Summary
Xcel Energy Inc. (XEL) filed an 8-K on January 4, 2001, to announce the establishment of a Stockholder Protection Rights Agreement, commonly known as a 'poison pill'. This agreement, pending SEC approval under the Public Utility Holding Company Act of 1935, issues one 'Right' for each outstanding share of common stock. These Rights will entitle holders to purchase shares of common stock at a discounted price or exchange for shares of another company's stock in the event of a hostile takeover attempt, specifically when an entity acquires 15% or more of XEL's outstanding common stock without board approval. The agreement is designed to deter hostile takeovers and protect existing shareholders by diluting the stake of an unwanted acquirer. The Board of Directors retains the right to redeem these Rights prior to a triggering event, which allows flexibility for the company to pursue a friendly acquisition or other strategic transaction that is in the best interest of shareholders. The issuance of the Rights is not expected to have immediate tax implications for shareholders, but future exercise or events could trigger taxable income.
Key Highlights
- 1Xcel Energy Inc. has implemented a Stockholder Protection Rights Agreement ('poison pill').

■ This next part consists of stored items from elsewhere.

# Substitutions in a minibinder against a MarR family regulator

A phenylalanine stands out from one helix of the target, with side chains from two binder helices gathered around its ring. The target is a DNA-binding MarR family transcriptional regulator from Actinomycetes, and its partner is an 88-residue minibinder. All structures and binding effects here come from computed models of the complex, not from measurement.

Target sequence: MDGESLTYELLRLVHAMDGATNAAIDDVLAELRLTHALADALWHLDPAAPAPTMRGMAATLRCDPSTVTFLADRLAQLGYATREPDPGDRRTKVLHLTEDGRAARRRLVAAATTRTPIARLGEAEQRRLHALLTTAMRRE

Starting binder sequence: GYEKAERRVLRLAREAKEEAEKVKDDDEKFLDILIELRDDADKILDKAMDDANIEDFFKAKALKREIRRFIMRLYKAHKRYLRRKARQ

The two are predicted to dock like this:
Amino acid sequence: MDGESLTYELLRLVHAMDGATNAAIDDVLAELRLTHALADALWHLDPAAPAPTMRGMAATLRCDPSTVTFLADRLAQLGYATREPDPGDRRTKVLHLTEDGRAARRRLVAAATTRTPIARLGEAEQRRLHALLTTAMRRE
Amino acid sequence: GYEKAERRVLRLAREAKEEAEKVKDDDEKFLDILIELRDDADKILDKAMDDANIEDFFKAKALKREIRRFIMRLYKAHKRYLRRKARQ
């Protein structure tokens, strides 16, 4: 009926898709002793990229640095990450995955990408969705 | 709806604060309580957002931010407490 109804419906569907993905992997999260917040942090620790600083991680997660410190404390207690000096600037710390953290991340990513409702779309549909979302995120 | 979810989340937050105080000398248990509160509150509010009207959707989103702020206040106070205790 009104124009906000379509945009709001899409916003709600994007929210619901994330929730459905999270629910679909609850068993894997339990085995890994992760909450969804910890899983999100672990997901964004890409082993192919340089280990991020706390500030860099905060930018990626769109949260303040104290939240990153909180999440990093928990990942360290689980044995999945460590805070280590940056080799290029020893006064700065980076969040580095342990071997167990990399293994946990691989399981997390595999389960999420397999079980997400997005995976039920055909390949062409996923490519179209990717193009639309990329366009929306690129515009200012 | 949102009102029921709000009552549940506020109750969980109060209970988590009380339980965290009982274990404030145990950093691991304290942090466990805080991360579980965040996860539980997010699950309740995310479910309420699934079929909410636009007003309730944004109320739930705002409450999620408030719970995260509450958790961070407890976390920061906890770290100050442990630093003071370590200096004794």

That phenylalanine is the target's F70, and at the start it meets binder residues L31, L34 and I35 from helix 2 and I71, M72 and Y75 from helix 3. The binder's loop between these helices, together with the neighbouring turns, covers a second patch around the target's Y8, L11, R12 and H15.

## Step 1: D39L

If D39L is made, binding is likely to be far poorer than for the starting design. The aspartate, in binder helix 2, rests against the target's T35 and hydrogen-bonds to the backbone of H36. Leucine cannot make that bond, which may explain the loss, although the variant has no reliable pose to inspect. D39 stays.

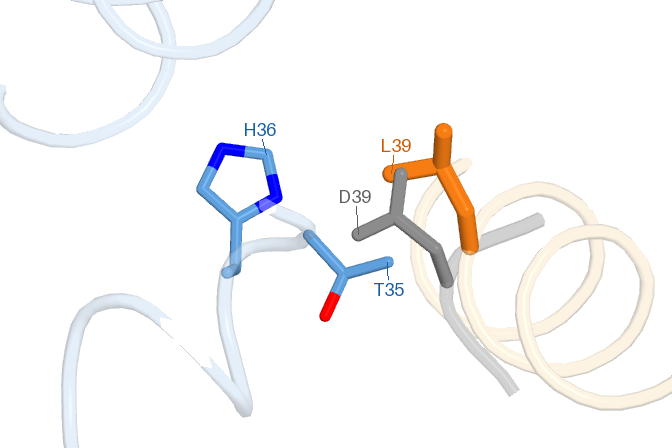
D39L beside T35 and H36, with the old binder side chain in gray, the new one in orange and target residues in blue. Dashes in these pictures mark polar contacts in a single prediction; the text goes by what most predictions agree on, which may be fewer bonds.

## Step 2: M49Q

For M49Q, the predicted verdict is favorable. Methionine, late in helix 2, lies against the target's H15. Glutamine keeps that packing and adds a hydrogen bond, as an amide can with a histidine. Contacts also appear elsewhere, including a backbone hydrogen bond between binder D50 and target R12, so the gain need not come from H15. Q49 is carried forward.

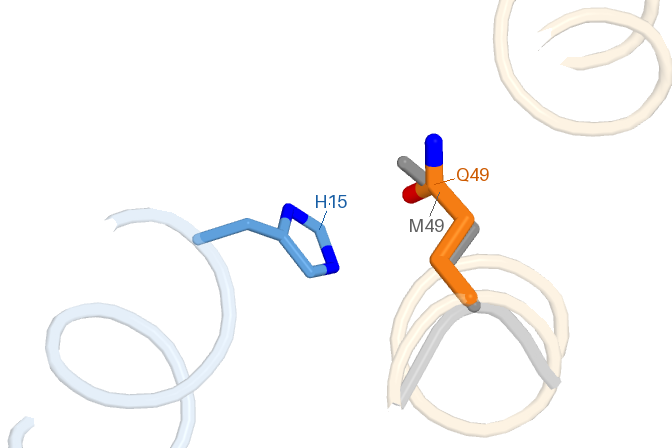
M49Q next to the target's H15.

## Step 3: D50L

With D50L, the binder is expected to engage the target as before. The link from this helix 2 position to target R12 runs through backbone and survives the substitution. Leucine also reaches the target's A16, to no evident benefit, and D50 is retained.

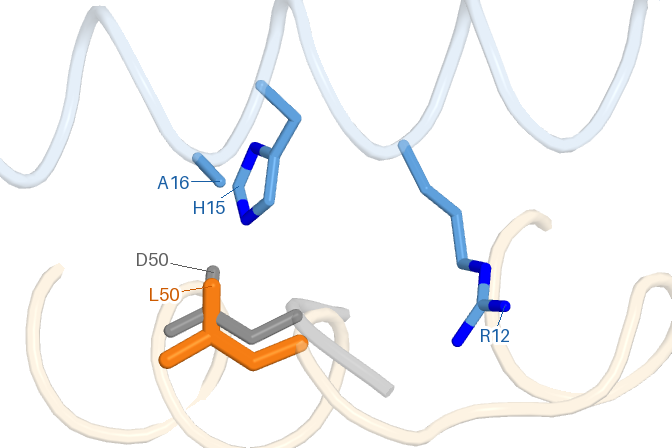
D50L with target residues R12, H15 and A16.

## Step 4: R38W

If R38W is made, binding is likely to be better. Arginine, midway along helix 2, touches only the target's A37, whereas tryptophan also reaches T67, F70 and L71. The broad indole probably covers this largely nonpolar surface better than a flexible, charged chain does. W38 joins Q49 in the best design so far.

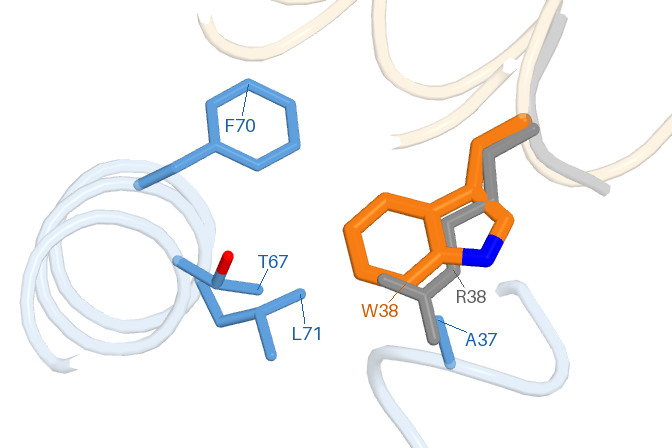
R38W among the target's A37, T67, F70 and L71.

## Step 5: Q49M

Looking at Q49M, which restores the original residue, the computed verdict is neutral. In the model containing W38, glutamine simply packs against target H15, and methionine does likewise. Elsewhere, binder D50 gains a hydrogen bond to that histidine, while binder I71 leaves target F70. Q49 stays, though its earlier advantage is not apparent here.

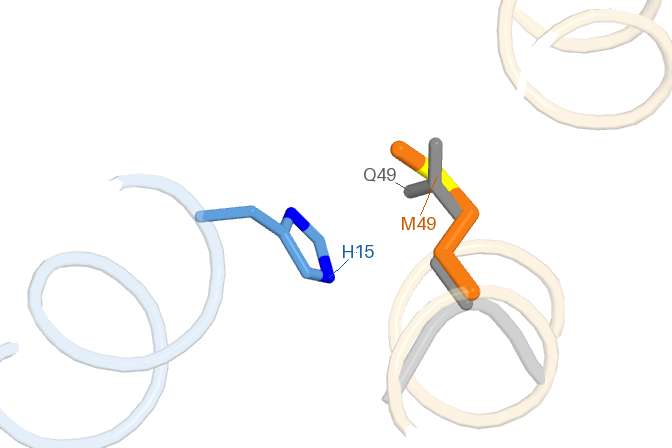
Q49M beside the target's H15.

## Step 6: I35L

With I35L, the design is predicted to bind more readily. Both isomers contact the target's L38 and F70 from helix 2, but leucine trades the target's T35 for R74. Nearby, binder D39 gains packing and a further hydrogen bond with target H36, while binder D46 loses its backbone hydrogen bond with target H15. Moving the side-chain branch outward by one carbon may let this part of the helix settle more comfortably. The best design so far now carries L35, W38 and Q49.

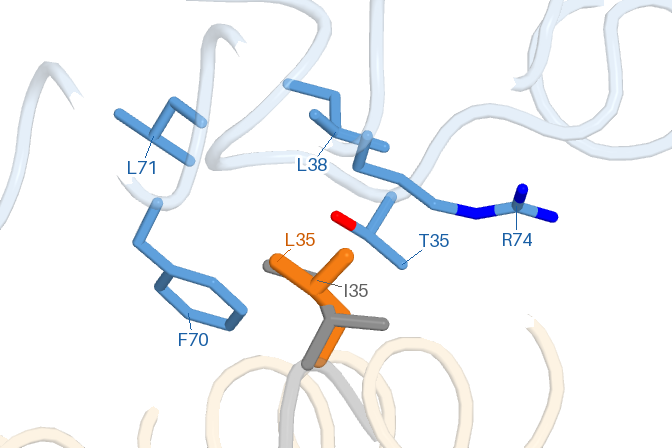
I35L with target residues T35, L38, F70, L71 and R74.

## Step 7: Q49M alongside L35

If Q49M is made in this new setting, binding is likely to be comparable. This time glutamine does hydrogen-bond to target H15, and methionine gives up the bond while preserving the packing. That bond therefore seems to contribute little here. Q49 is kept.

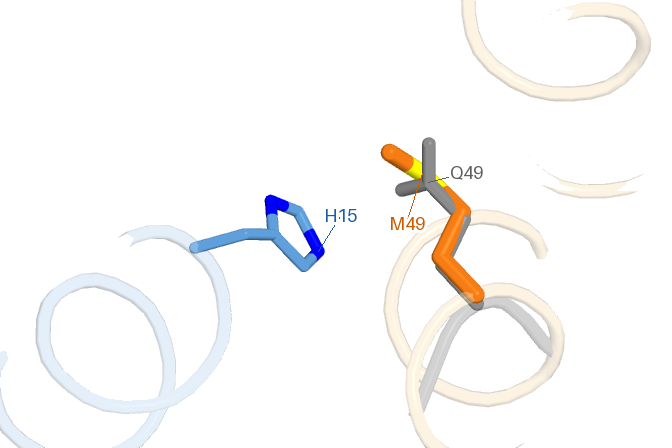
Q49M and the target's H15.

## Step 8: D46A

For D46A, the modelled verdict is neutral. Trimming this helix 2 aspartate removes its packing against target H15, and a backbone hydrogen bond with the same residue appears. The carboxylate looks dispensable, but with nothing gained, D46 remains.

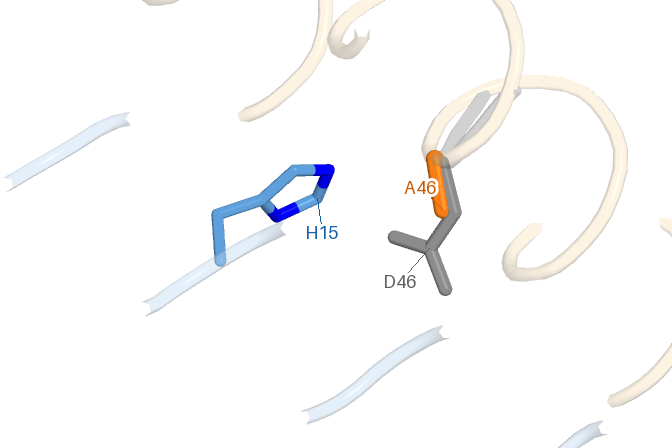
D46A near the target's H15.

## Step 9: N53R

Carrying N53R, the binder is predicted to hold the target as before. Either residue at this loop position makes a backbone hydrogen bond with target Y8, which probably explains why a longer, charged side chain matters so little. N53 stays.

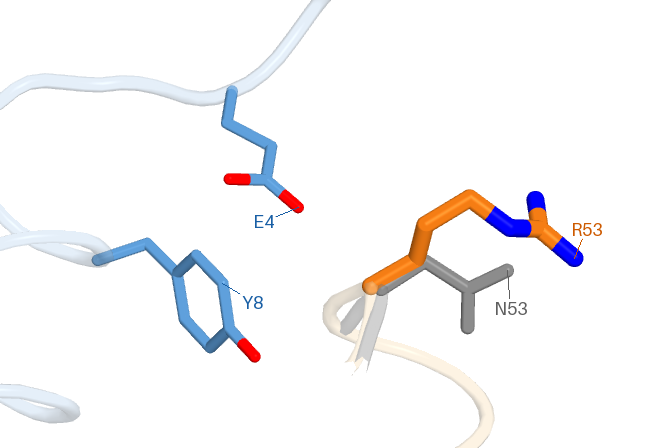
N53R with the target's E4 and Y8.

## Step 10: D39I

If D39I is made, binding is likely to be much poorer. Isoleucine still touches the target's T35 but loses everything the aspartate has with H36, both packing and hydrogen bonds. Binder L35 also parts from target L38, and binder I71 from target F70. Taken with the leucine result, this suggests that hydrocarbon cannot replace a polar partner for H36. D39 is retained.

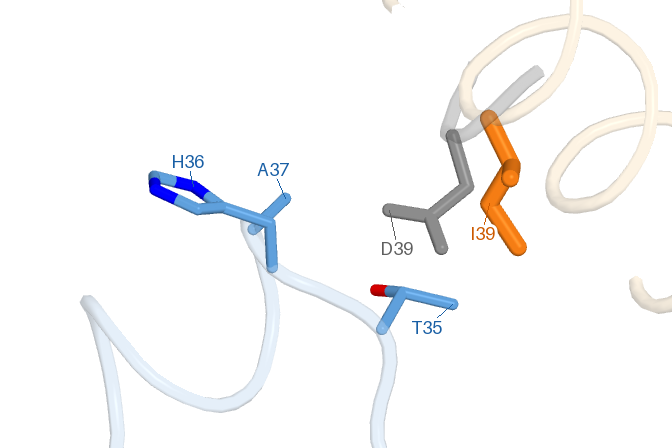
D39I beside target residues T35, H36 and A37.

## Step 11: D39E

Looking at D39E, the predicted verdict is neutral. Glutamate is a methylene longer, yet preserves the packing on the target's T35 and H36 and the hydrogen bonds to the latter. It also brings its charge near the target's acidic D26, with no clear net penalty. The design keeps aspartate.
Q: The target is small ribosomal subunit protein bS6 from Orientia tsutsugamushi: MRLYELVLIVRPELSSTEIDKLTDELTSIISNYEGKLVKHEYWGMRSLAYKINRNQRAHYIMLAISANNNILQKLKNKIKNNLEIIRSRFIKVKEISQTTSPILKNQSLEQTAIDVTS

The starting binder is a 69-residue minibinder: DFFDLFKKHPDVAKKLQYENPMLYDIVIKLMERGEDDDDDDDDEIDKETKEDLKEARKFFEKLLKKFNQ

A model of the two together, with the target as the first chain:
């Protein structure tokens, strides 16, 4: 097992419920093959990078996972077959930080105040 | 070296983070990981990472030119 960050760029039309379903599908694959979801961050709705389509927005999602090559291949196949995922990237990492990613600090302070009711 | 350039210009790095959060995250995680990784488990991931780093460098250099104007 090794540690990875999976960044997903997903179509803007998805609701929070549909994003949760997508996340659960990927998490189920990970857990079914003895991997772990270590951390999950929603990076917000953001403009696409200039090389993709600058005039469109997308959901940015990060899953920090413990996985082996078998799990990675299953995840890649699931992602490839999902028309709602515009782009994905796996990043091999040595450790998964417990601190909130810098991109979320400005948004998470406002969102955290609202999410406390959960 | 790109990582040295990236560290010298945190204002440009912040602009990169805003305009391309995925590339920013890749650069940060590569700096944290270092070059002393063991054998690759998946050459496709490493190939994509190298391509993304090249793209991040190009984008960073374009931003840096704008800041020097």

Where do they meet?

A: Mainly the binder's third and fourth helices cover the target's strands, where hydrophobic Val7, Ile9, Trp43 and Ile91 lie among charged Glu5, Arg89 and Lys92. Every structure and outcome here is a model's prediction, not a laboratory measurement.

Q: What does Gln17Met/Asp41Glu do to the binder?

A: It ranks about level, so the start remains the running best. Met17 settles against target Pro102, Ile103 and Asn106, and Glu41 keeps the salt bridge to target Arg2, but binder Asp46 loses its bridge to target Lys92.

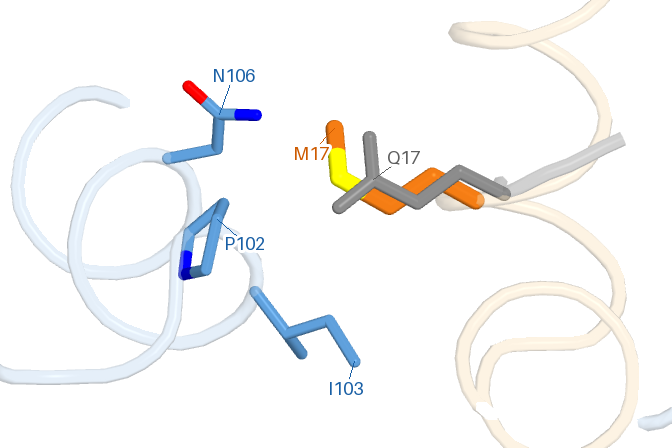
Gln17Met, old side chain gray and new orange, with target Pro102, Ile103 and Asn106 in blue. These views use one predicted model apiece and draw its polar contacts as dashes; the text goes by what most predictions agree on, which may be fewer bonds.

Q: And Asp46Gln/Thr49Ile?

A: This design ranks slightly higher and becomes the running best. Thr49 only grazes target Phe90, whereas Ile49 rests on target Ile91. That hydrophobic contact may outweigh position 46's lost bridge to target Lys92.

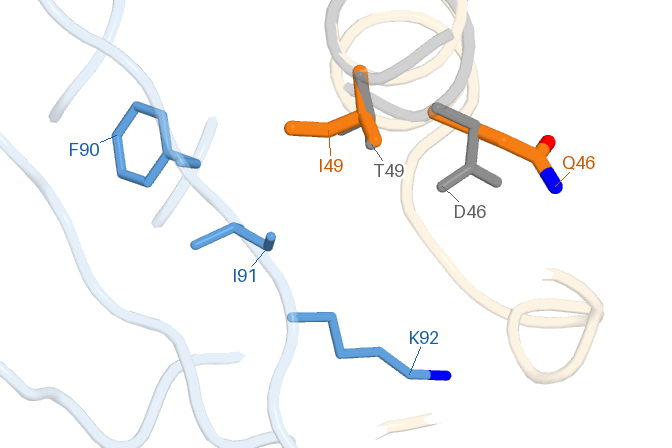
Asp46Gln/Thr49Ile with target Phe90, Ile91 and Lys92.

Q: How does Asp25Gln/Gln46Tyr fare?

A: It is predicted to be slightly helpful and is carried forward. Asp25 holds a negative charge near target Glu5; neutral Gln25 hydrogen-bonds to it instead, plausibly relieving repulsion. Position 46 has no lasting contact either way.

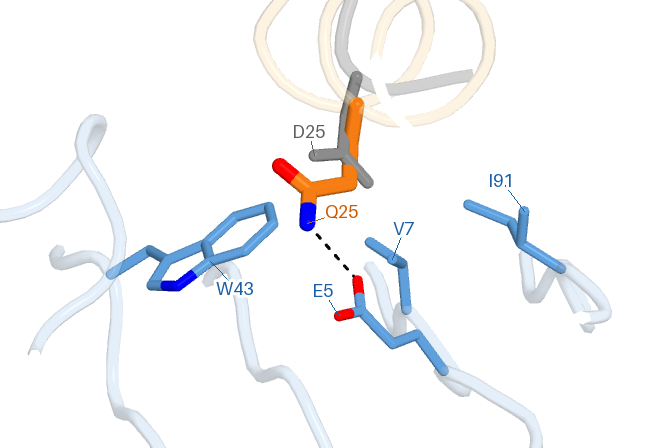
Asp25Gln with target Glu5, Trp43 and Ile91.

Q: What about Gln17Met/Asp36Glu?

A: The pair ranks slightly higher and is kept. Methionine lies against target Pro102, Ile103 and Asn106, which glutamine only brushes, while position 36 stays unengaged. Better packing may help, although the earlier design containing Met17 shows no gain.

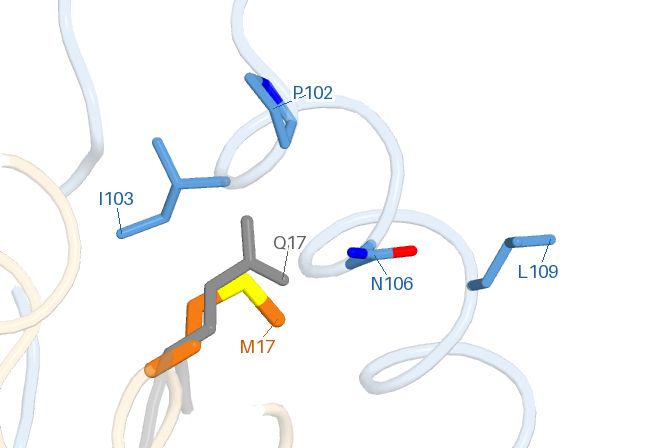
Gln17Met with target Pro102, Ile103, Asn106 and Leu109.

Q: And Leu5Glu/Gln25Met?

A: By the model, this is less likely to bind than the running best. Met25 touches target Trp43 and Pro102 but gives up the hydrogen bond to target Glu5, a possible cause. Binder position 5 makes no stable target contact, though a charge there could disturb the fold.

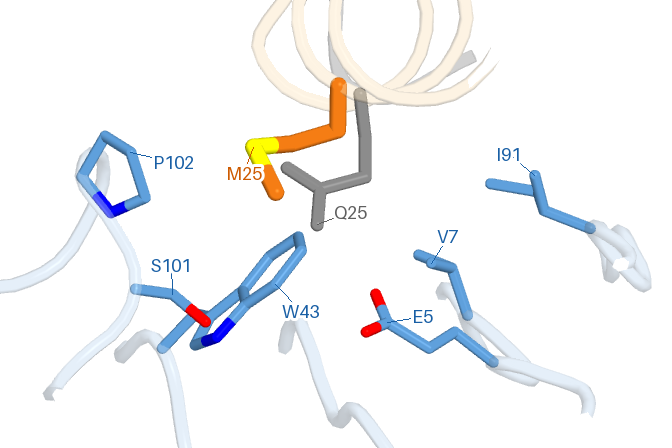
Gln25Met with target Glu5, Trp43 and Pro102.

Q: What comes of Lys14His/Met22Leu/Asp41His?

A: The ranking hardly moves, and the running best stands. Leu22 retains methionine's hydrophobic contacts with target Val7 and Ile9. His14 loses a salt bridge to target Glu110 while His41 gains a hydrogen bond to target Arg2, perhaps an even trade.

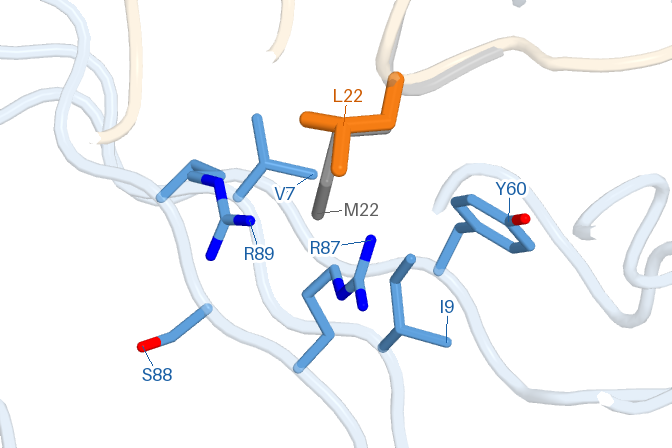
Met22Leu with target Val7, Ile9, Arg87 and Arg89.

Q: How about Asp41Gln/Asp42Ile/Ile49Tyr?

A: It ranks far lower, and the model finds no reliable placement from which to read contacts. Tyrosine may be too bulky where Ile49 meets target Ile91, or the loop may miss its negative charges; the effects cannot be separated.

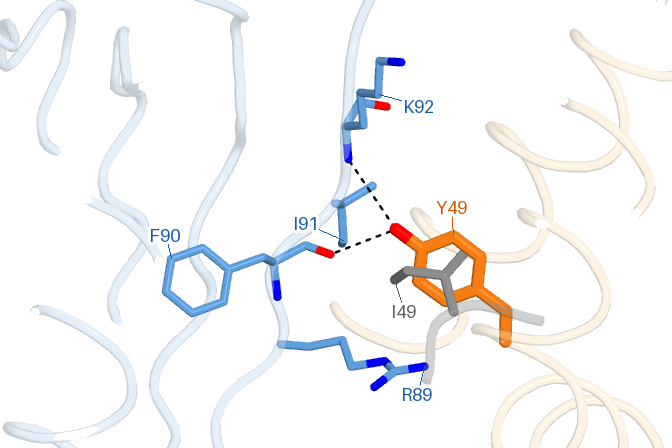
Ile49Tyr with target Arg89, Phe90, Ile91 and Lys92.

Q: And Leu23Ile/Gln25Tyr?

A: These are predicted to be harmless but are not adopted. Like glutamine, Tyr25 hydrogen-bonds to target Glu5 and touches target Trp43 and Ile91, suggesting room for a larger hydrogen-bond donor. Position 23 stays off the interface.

- 2The agreement is pending approval from the Securities and Exchange Commission (SEC) under the Public Utility Holding Company Act of 1935.
- 3Each common stock shareholder will receive one 'Right' for each share owned.
- 4The Rights become exercisable if an individual or group acquires 15% or more of XEL's common stock without board approval.
- 5Upon a hostile takeover trigger, Rights holders can purchase XEL shares at a discount or potentially shares of an acquiring entity.
- 6The Board of Directors can redeem the Rights prior to a triggering event, allowing for flexibility in strategic transactions.
- 7The issuance of Rights is not expected to have immediate tax consequences for shareholders.